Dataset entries
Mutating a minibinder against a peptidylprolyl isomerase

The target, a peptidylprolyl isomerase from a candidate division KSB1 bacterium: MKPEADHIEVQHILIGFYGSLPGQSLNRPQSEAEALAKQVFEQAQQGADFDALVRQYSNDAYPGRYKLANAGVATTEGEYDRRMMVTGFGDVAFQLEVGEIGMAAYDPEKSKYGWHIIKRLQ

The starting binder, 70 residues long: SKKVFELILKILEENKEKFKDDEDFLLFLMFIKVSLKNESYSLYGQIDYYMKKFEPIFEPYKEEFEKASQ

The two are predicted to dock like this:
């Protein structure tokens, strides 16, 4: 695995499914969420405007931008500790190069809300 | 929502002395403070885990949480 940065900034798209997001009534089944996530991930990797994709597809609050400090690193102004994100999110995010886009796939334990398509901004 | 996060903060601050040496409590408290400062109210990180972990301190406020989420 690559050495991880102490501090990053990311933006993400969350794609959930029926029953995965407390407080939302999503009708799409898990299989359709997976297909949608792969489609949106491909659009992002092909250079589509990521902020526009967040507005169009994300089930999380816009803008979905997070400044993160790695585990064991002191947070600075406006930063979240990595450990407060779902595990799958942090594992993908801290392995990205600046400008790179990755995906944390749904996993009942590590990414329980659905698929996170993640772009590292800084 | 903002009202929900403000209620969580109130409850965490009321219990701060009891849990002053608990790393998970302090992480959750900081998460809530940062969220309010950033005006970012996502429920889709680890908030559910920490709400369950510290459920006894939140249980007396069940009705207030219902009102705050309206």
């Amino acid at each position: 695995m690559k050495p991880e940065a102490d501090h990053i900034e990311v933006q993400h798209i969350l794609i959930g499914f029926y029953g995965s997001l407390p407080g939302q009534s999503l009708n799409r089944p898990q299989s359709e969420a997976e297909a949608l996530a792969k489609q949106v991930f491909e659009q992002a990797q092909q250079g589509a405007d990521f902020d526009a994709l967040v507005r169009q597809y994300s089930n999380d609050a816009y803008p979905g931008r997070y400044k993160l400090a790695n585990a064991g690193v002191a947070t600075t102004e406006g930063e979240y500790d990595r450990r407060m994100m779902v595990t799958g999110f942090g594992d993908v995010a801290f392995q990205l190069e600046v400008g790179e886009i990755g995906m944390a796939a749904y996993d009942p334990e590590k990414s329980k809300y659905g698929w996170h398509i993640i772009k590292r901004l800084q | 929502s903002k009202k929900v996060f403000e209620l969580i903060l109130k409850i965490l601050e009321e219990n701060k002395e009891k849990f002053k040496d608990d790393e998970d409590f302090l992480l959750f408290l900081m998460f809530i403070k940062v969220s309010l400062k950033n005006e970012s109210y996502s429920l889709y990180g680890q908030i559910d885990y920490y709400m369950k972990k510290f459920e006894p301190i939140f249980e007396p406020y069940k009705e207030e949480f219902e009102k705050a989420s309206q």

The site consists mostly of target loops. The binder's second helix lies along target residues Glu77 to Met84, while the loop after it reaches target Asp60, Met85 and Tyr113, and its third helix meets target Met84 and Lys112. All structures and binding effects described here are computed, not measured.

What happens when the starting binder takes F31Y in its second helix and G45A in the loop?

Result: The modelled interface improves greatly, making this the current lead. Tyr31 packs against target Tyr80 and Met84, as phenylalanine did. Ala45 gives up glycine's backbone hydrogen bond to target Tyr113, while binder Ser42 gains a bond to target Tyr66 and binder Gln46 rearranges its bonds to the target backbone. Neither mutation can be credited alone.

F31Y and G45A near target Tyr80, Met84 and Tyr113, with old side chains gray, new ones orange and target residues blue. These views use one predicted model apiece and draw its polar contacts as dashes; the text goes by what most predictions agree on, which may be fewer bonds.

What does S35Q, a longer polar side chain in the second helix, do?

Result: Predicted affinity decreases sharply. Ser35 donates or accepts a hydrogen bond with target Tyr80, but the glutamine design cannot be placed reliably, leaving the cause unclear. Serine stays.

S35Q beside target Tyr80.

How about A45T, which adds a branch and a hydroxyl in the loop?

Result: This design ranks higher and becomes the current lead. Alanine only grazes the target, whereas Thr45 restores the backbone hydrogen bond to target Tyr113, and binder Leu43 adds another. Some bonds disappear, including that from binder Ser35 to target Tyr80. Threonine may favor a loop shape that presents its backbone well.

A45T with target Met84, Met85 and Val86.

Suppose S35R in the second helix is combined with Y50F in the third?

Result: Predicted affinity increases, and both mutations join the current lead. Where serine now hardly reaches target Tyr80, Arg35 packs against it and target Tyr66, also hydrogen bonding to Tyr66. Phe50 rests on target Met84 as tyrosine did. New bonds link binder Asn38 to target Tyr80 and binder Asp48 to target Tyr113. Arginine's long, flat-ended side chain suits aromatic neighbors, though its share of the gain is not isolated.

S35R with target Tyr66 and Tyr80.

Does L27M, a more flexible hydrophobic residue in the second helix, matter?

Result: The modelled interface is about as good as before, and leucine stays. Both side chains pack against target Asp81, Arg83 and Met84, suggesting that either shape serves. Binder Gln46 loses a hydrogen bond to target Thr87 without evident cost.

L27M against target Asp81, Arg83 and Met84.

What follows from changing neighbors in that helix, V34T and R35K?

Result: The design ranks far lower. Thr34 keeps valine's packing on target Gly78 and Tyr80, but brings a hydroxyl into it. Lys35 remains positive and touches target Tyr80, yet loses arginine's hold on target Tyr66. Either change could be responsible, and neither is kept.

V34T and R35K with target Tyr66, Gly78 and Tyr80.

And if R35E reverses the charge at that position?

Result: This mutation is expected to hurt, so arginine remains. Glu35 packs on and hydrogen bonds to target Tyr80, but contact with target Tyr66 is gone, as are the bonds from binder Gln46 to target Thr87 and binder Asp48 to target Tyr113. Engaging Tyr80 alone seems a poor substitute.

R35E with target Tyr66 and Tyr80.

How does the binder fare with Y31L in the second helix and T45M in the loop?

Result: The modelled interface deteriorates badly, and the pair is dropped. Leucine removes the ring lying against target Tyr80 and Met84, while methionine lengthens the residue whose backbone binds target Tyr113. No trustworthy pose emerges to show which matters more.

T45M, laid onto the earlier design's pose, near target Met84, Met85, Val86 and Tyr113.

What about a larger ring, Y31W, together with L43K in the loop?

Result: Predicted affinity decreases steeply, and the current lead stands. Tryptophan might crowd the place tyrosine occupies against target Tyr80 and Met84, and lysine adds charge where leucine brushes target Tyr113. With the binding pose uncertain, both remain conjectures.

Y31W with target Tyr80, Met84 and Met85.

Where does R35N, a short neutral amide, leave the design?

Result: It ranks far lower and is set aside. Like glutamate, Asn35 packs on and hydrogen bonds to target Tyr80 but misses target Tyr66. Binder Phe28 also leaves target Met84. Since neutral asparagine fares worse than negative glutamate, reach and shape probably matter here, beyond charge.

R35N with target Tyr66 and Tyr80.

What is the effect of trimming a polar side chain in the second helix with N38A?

• _Instructions for the task_: Recopy all the entries faithfully, leaving none out.

• _Worked solution_:
Mutating a minibinder against a peptidylprolyl isomerase

The target, a peptidylprolyl isomerase from a candidate division KSB1 bacterium: MKPEADHIEVQHILIGFYGSLPGQSLNRPQSEAEALAKQVFEQAQQGADFDALVRQYSNDAYPGRYKLANAGVATTEGEYDRRMMVTGFGDVAFQLEVGEIGMAAYDPEKSKYGWHIIKRLQ

The starting binder, 70 residues long: SKKVFELILKILEENKEKFKDDEDFLLFLMFIKVSLKNESYSLYGQIDYYMKKFEPIFEPYKEEFEKASQ

The two are predicted to dock like this:
């Protein structure tokens, strides 16, 4: 695995499914969420405007931008500790190069809300 | 929502002395403070885990949480 940065900034798209997001009534089944996530991930990797994709597809609050400090690193102004994100999110995010886009796939334990398509901004 | 996060903060601050040496409590408290400062109210990180972990301190406020989420 690559050495991880102490501090990053990311933006993400969350794609959930029926029953995965407390407080939302999503009708799409898990299989359709997976297909949608792969489609949106491909659009992002092909250079589509990521902020526009967040507005169009994300089930999380816009803008979905997070400044993160790695585990064991002191947070600075406006930063979240990595450990407060779902595990799958942090594992993908801290392995990205600046400008790179990755995906944390749904996993009942590590990414329980659905698929996170993640772009590292800084 | 903002009202929900403000209620969580109130409850965490009321219990701060009891849990002053608990790393998970302090992480959750900081998460809530940062969220309010950033005006970012996502429920889709680890908030559910920490709400369950510290459920006894939140249980007396069940009705207030219902009102705050309206």
């Amino acid at each position: 695995m690559k050495p991880e940065a102490d501090h990053i900034e990311v933006q993400h798209i969350l794609i959930g499914f029926y029953g995965s997001l407390p407080g939302q009534s999503l009708n799409r089944p898990q299989s359709e969420a997976e297909a949608l996530a792969k489609q949106v991930f491909e659009q992002a990797q092909q250079g589509a405007d990521f902020d526009a994709l967040v507005r169009q597809y994300s089930n999380d609050a816009y803008p979905g931008r997070y400044k993160l400090a790695n585990a064991g690193v002191a947070t600075t102004e406006g930063e979240y500790d990595r450990r407060m994100m779902v595990t799958g999110f942090g594992d993908v995010a801290f392995q990205l190069e600046v400008g790179e886009i990755g995906m944390a796939a749904y996993d009942p334990e590590k990414s329980k809300y659905g698929w996170h398509i993640i772009k590292r901004l800084q | 929502s903002k009202k929900v996060f403000e209620l969580i903060l109130k409850i965490l601050e009321e219990n701060k002395e009891k849990f002053k040496d608990d790393e998970d409590f302090l992480l959750f408290l900081m998460f809530i403070k940062v969220s309010l400062k950033n005006e970012s109210y996502s429920l889709y990180g680890q908030i559910d885990y920490y709400m369950k972990k510290f459920e006894p301190i939140f249980e007396p406020y069940k009705e207030e949480f219902e009102k705050a989420s309206q």

The site consists mostly of target loops. The binder's second helix lies along target residues Glu77 to Met84, while the loop after it reaches target Asp60, Met85 and Tyr113, and its third helix meets target Met84 and Lys112. All structures and binding effects described here are computed, not measured.

What happens when the starting binder takes F31Y in its second helix and G45A in the loop?

Result: The modelled interface improves greatly, making this the current lead. Tyr31 packs against target Tyr80 and Met84, as phenylalanine did. Ala45 gives up glycine's backbone hydrogen bond to target Tyr113, while binder Ser42 gains a bond to target Tyr66 and binder Gln46 rearranges its bonds to the target backbone. Neither mutation can be credited alone.

F31Y and G45A near target Tyr80, Met84 and Tyr113, with old side chains gray, new ones orange and target residues blue. These views use one predicted model apiece and draw its polar contacts as dashes; the text goes by what most predictions agree on, which may be fewer bonds.

What does S35Q, a longer polar side chain in the second helix, do?

Result: Predicted affinity decreases sharply. Ser35 donates or accepts a hydrogen bond with target Tyr80, but the glutamine design cannot be placed reliably, leaving the cause unclear. Serine stays.

S35Q beside target Tyr80.

How about A45T, which adds a branch and a hydroxyl in the loop?

Result: This design ranks higher and becomes the current lead. Alanine only grazes the target, whereas Thr45 restores the backbone hydrogen bond to target Tyr113, and binder Leu43 adds another. Some bonds disappear, including that from binder Ser35 to target Tyr80. Threonine may favor a loop shape that presents its backbone well.

A45T with target Met84, Met85 and Val86.

Suppose S35R in the second helix is combined with Y50F in the third?

Result: Predicted affinity increases, and both mutations join the current lead. Where serine now hardly reaches target Tyr80, Arg35 packs against it and target Tyr66, also hydrogen bonding to Tyr66. Phe50 rests on target Met84 as tyrosine did. New bonds link binder Asn38 to target Tyr80 and binder Asp48 to target Tyr113. Arginine's long, flat-ended side chain suits aromatic neighbors, though its share of the gain is not isolated.

S35R with target Tyr66 and Tyr80.

Does L27M, a more flexible hydrophobic residue in the second helix, matter?

Result: The modelled interface is about as good as before, and leucine stays. Both side chains pack against target Asp81, Arg83 and Met84, suggesting that either shape serves. Binder Gln46 loses a hydrogen bond to target Thr87 without evident cost.

L27M against target Asp81, Arg83 and Met84.

What follows from changing neighbors in that helix, V34T and R35K?

Result: The design ranks far lower. Thr34 keeps valine's packing on target Gly78 and Tyr80, but brings a hydroxyl into it. Lys35 remains positive and touches target Tyr80, yet loses arginine's hold on target Tyr66. Either change could be responsible, and neither is kept.

V34T and R35K with target Tyr66, Gly78 and Tyr80.

And if R35E reverses the charge at that position?

Result: This mutation is expected to hurt, so arginine remains. Glu35 packs on and hydrogen bonds to target Tyr80, but contact with target Tyr66 is gone, as are the bonds from binder Gln46 to target Thr87 and binder Asp48 to target Tyr113. Engaging Tyr80 alone seems a poor substitute.

R35E with target Tyr66 and Tyr80.

How does the binder fare with Y31L in the second helix and T45M in the loop?

Result: The modelled interface deteriorates badly, and the pair is dropped. Leucine removes the ring lying against target Tyr80 and Met84, while methionine lengthens the residue whose backbone binds target Tyr113. No trustworthy pose emerges to show which matters more.

T45M, laid onto the earlier design's pose, near target Met84, Met85, Val86 and Tyr113.

What about a larger ring, Y31W, together with L43K in the loop?

Result: Predicted affinity decreases steeply, and the current lead stands. Tryptophan might crowd the place tyrosine occupies against target Tyr80 and Met84, and lysine adds charge where leucine brushes target Tyr113. With the binding pose uncertain, both remain conjectures.

Y31W with target Tyr80, Met84 and Met85.

Where does R35N, a short neutral amide, leave the design?

Result: It ranks far lower and is set aside. Like glutamate, Asn35 packs on and hydrogen bonds to target Tyr80 but misses target Tyr66. Binder Phe28 also leaves target Met84. Since neutral asparagine fares worse than negative glutamate, reach and shape probably matter here, beyond charge.

R35N with target Tyr66 and Tyr80.

What is the effect of trimming a polar side chain in the second helix with N38A?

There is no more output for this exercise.